Lammie Robertson

Personal information
- Full name: Archibald Lamond Robertson
- Date of birth: 27 September 1947
- Place of birth: Paisley, Scotland
- Date of death: December 2023 (aged 76)
- Place of death: Macclesfield, England
- Position: Midfielder

Senior career*
- Years: Team / Apps / (Gls)
- 1966–1968: Burnley / 0 / (0)
- 1968: Bury / 5 / (0)
- 1968–1973: Halifax Town / 149 / (20)
- 1973–1974: Brighton & Hove Albion / 46 / (8)
- 1974–1978: Exeter City / 133 / (25)
- 1976: → Chicago Sting (loan) / 14 / (1)
- 1978: Leicester City / 7 / (0)
- 1978–1979: Peterborough United / 15 / (1)
- 1979–1980: Bradford City / 43 / (3)

= Lammie Robertson =

Scottish footballer (1947–2023)

Archibald Lamond Robertson (27 September 1947 – December 2023) was a Scottish footballer, who played in the Football League for Burnley, Bury, Halifax Town, Brighton & Hove Albion, Exeter City, Leicester City, Peterborough United and Bradford City.

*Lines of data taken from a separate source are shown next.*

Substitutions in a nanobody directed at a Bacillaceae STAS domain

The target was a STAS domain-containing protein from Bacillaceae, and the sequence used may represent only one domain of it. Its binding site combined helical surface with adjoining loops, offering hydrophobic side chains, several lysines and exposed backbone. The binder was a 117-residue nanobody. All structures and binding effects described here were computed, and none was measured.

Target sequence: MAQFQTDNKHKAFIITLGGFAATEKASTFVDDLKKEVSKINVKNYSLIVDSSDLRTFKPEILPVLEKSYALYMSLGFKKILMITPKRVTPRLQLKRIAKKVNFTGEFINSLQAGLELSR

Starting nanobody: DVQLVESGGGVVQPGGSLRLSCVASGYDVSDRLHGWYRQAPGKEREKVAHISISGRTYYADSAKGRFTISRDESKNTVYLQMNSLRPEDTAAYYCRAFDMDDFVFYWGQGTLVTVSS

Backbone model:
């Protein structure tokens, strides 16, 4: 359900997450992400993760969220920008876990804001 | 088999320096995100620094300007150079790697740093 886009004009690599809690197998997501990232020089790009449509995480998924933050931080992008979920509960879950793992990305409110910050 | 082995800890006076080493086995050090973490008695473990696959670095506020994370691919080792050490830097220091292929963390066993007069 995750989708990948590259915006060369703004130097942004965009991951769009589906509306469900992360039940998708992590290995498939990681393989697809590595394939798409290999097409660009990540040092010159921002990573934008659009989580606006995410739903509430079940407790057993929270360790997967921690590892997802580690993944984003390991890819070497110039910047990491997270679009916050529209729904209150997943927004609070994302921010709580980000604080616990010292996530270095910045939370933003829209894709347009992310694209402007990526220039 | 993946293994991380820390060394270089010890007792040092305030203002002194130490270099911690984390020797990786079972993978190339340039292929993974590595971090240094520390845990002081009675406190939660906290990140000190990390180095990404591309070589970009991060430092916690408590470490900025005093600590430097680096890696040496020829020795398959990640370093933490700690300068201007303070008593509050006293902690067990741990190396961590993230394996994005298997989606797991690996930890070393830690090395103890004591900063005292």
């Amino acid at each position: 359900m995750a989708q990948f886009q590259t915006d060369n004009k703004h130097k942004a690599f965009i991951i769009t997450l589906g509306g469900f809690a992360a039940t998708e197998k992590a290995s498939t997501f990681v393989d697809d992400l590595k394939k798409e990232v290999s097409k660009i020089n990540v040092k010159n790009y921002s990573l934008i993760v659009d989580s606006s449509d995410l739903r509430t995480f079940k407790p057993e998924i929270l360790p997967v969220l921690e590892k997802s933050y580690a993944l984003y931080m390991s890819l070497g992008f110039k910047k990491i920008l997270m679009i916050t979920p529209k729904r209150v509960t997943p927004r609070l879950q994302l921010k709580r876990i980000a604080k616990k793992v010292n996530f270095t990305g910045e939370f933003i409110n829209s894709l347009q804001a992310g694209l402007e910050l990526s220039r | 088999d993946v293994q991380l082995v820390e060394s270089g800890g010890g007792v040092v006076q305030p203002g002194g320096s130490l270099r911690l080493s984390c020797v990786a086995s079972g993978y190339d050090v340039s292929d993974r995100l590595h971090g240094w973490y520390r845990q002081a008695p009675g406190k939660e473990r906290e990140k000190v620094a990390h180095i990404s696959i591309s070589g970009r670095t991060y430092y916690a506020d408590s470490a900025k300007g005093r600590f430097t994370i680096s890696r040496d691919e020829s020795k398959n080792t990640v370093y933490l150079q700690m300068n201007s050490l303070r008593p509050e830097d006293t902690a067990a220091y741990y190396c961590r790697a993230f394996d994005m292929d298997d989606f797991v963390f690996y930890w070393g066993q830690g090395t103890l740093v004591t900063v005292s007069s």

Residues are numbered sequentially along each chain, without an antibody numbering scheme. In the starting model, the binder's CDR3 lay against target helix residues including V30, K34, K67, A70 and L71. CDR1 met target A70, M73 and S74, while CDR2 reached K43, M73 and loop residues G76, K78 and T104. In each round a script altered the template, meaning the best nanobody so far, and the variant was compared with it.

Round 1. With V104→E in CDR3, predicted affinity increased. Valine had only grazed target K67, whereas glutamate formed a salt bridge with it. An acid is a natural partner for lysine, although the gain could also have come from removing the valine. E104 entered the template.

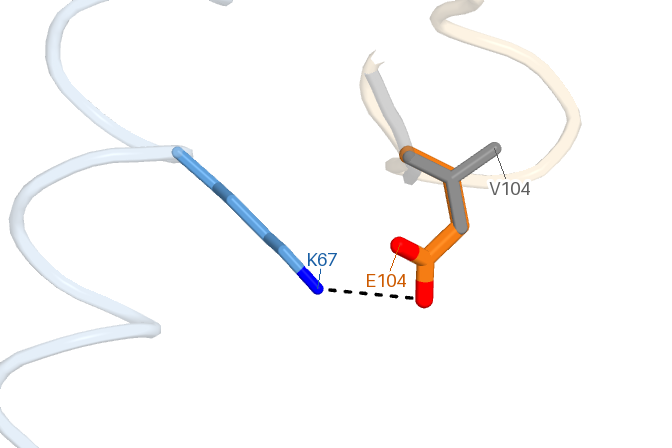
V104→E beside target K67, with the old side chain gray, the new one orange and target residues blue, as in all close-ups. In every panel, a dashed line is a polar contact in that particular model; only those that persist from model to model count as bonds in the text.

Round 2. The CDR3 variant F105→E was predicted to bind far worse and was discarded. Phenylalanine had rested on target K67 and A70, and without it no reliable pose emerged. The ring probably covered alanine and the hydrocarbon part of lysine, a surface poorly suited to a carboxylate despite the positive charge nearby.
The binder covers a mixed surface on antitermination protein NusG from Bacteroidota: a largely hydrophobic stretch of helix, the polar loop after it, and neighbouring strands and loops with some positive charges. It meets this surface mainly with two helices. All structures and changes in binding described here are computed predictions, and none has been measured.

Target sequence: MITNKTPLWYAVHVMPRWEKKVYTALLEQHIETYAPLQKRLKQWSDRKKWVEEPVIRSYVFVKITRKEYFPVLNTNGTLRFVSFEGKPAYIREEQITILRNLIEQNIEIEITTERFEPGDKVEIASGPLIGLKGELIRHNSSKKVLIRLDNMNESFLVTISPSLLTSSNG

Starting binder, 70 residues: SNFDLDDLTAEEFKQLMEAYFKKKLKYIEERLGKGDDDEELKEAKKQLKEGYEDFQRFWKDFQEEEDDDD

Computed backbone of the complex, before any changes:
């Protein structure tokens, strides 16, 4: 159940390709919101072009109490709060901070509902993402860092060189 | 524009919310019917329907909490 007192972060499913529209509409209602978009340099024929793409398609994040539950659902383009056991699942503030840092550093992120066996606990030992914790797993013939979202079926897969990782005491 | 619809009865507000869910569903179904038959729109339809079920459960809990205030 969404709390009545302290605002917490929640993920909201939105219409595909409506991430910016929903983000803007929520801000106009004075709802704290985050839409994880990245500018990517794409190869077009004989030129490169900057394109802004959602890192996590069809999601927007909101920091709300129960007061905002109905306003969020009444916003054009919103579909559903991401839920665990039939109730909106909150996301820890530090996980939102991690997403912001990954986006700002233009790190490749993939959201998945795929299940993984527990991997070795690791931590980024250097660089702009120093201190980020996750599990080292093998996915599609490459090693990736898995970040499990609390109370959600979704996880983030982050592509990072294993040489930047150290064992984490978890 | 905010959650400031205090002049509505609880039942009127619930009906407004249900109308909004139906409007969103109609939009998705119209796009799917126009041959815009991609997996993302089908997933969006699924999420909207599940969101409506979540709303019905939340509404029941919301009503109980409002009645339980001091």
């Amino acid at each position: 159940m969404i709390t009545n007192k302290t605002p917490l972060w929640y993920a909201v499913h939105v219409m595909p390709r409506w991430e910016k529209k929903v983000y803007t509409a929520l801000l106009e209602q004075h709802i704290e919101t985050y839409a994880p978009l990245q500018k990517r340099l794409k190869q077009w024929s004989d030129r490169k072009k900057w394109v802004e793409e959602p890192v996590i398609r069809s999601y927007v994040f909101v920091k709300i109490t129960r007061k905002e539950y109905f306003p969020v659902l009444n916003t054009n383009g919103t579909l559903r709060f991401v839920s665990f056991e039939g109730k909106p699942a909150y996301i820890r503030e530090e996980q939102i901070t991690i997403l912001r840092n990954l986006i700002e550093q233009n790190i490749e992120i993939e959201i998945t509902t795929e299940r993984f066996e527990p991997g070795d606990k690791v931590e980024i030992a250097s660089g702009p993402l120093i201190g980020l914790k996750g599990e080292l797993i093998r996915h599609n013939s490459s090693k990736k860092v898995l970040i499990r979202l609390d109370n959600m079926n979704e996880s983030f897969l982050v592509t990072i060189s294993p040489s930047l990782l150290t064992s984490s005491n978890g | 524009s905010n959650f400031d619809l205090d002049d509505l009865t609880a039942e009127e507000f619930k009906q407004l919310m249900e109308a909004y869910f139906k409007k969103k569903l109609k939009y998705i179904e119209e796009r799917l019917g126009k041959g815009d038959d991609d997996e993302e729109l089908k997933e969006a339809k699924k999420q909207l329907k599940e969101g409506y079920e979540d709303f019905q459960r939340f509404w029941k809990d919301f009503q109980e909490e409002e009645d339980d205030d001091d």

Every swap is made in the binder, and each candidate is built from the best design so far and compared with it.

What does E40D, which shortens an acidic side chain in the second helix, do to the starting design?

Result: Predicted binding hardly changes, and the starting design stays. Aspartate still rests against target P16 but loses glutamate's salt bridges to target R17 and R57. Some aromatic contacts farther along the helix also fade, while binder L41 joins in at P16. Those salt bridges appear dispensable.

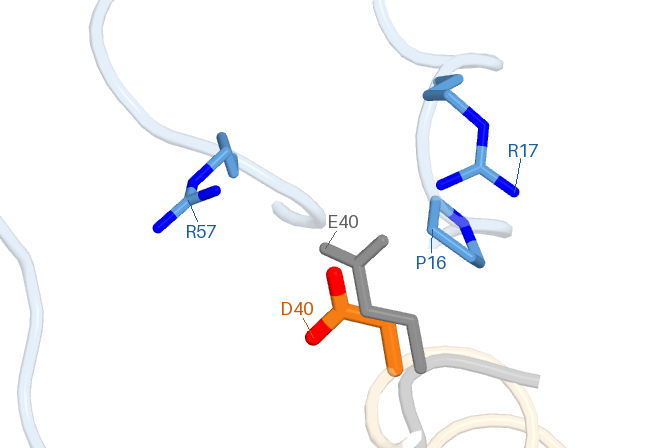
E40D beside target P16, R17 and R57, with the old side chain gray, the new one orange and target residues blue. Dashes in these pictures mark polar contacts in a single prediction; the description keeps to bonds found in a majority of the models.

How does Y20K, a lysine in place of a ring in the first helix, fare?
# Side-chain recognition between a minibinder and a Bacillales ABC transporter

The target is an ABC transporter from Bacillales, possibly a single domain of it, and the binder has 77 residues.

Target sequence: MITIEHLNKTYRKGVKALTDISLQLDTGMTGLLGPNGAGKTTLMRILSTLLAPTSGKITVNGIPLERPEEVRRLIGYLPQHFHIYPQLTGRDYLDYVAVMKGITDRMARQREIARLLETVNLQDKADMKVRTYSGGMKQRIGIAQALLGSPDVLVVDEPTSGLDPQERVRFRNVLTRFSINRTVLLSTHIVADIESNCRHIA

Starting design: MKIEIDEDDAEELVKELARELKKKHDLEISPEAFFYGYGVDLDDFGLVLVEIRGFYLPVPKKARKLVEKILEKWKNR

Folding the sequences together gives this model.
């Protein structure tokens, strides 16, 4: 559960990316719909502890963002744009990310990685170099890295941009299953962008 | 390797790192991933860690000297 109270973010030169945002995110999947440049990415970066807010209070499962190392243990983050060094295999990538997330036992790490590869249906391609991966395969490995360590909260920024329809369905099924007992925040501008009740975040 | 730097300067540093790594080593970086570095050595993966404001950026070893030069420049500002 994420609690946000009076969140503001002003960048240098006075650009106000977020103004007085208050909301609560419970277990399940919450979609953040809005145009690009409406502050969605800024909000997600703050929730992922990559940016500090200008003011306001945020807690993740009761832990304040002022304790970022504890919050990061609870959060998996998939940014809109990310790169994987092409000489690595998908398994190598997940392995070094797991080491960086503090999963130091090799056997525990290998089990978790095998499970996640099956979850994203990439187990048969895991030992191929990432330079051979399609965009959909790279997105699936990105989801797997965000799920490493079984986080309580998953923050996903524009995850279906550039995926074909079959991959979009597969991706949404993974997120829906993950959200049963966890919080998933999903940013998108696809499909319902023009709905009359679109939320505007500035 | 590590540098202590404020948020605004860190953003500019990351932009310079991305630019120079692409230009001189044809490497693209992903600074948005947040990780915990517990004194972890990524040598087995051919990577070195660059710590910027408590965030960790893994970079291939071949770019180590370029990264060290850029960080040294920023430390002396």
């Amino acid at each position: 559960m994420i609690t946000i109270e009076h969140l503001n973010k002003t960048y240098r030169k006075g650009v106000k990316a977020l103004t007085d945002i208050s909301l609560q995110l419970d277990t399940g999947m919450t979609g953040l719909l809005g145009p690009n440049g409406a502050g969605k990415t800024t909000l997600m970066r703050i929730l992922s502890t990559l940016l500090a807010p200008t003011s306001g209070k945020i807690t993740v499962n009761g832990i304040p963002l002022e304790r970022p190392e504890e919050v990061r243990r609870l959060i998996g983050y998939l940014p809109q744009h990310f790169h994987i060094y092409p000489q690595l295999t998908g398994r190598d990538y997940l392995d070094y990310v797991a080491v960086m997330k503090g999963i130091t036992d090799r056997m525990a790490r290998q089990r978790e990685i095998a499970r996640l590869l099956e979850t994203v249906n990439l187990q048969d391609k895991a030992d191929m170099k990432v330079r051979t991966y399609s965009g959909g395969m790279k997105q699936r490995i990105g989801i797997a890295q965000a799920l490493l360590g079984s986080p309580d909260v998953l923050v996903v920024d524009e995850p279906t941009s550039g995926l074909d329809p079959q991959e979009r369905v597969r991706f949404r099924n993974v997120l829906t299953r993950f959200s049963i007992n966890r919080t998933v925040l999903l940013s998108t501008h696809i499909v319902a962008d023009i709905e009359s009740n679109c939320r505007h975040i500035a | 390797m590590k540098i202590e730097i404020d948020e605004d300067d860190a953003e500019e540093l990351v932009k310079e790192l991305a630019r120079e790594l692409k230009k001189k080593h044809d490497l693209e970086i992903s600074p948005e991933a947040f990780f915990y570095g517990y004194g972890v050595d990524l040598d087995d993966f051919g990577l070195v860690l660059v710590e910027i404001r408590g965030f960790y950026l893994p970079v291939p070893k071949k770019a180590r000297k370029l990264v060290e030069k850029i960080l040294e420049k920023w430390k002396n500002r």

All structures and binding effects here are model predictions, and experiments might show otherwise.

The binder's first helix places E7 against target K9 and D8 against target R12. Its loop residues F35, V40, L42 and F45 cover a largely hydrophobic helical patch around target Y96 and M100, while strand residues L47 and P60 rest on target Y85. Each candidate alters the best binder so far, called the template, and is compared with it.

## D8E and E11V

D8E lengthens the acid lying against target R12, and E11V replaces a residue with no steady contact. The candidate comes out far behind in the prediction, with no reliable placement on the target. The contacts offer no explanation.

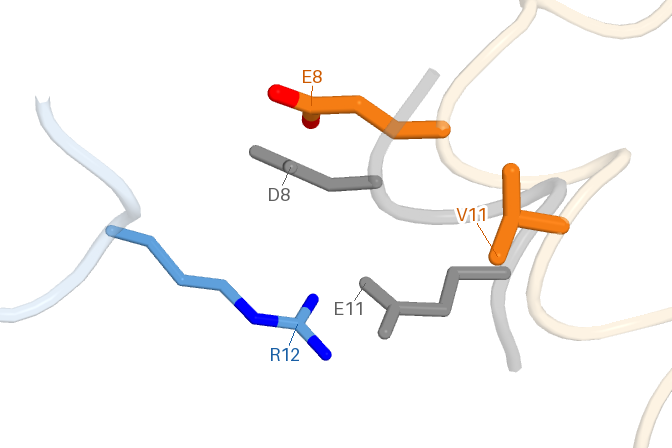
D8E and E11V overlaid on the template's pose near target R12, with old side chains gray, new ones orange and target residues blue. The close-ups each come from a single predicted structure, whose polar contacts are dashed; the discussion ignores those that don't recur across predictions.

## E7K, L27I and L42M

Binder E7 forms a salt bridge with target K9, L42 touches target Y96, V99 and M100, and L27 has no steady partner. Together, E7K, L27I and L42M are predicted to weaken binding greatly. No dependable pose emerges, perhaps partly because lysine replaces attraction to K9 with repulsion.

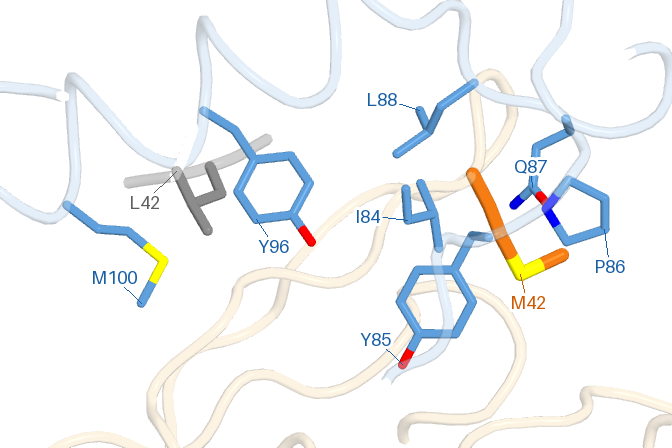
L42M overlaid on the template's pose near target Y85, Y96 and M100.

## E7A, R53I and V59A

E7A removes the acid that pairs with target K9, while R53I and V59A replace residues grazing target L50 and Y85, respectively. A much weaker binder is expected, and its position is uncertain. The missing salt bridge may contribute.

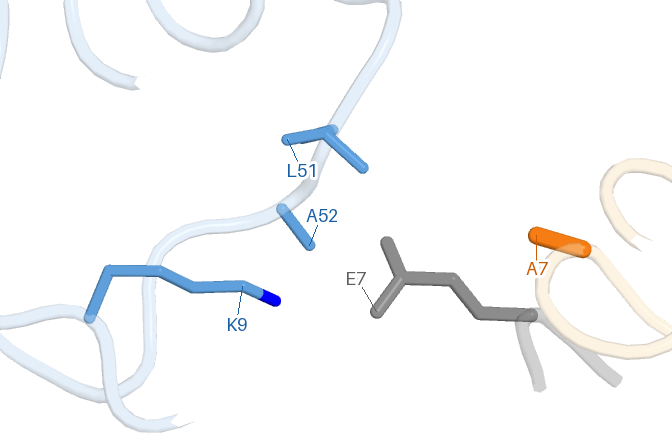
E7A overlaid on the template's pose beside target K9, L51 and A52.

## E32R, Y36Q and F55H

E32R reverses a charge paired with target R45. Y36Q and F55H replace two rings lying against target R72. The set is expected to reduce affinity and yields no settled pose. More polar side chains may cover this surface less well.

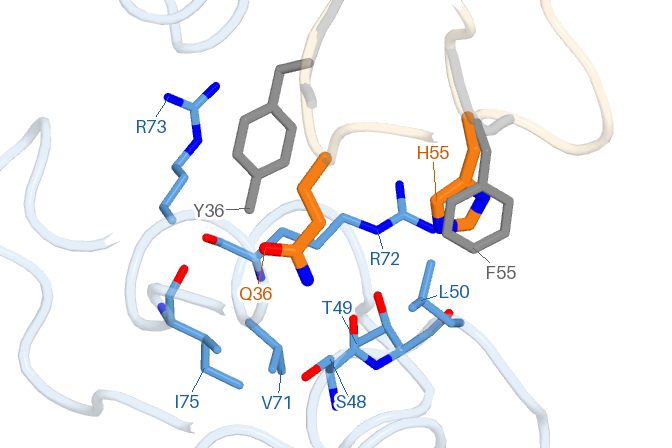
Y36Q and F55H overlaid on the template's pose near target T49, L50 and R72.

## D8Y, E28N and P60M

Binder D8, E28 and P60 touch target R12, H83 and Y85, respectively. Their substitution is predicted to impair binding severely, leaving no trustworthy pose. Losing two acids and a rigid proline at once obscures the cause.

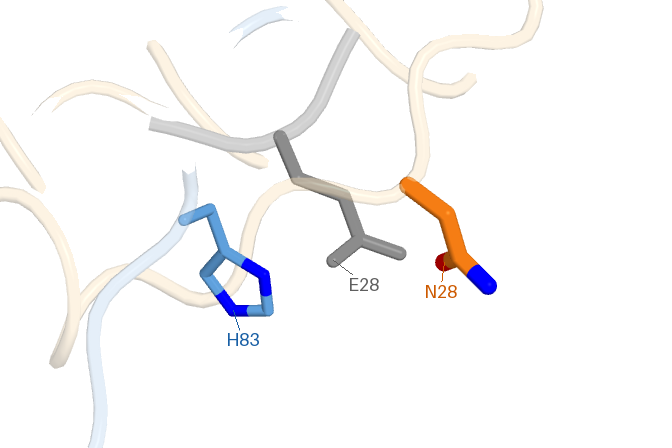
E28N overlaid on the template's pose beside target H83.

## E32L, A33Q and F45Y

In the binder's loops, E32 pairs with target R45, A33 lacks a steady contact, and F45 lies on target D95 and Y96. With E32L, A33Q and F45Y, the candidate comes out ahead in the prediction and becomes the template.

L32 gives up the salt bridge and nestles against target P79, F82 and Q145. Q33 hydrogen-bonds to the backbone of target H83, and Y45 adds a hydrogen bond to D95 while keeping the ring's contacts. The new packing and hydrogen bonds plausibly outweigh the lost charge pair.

He was born in Paisley.

His last Football League appearance was for Bradford City against Torquay United on 13 September 1980.

After his playing career finished, he became an independent financial advisor and scout for Sheffield United. He died of prostate cancer in Macclesfield, in December 2023, at the age of 76.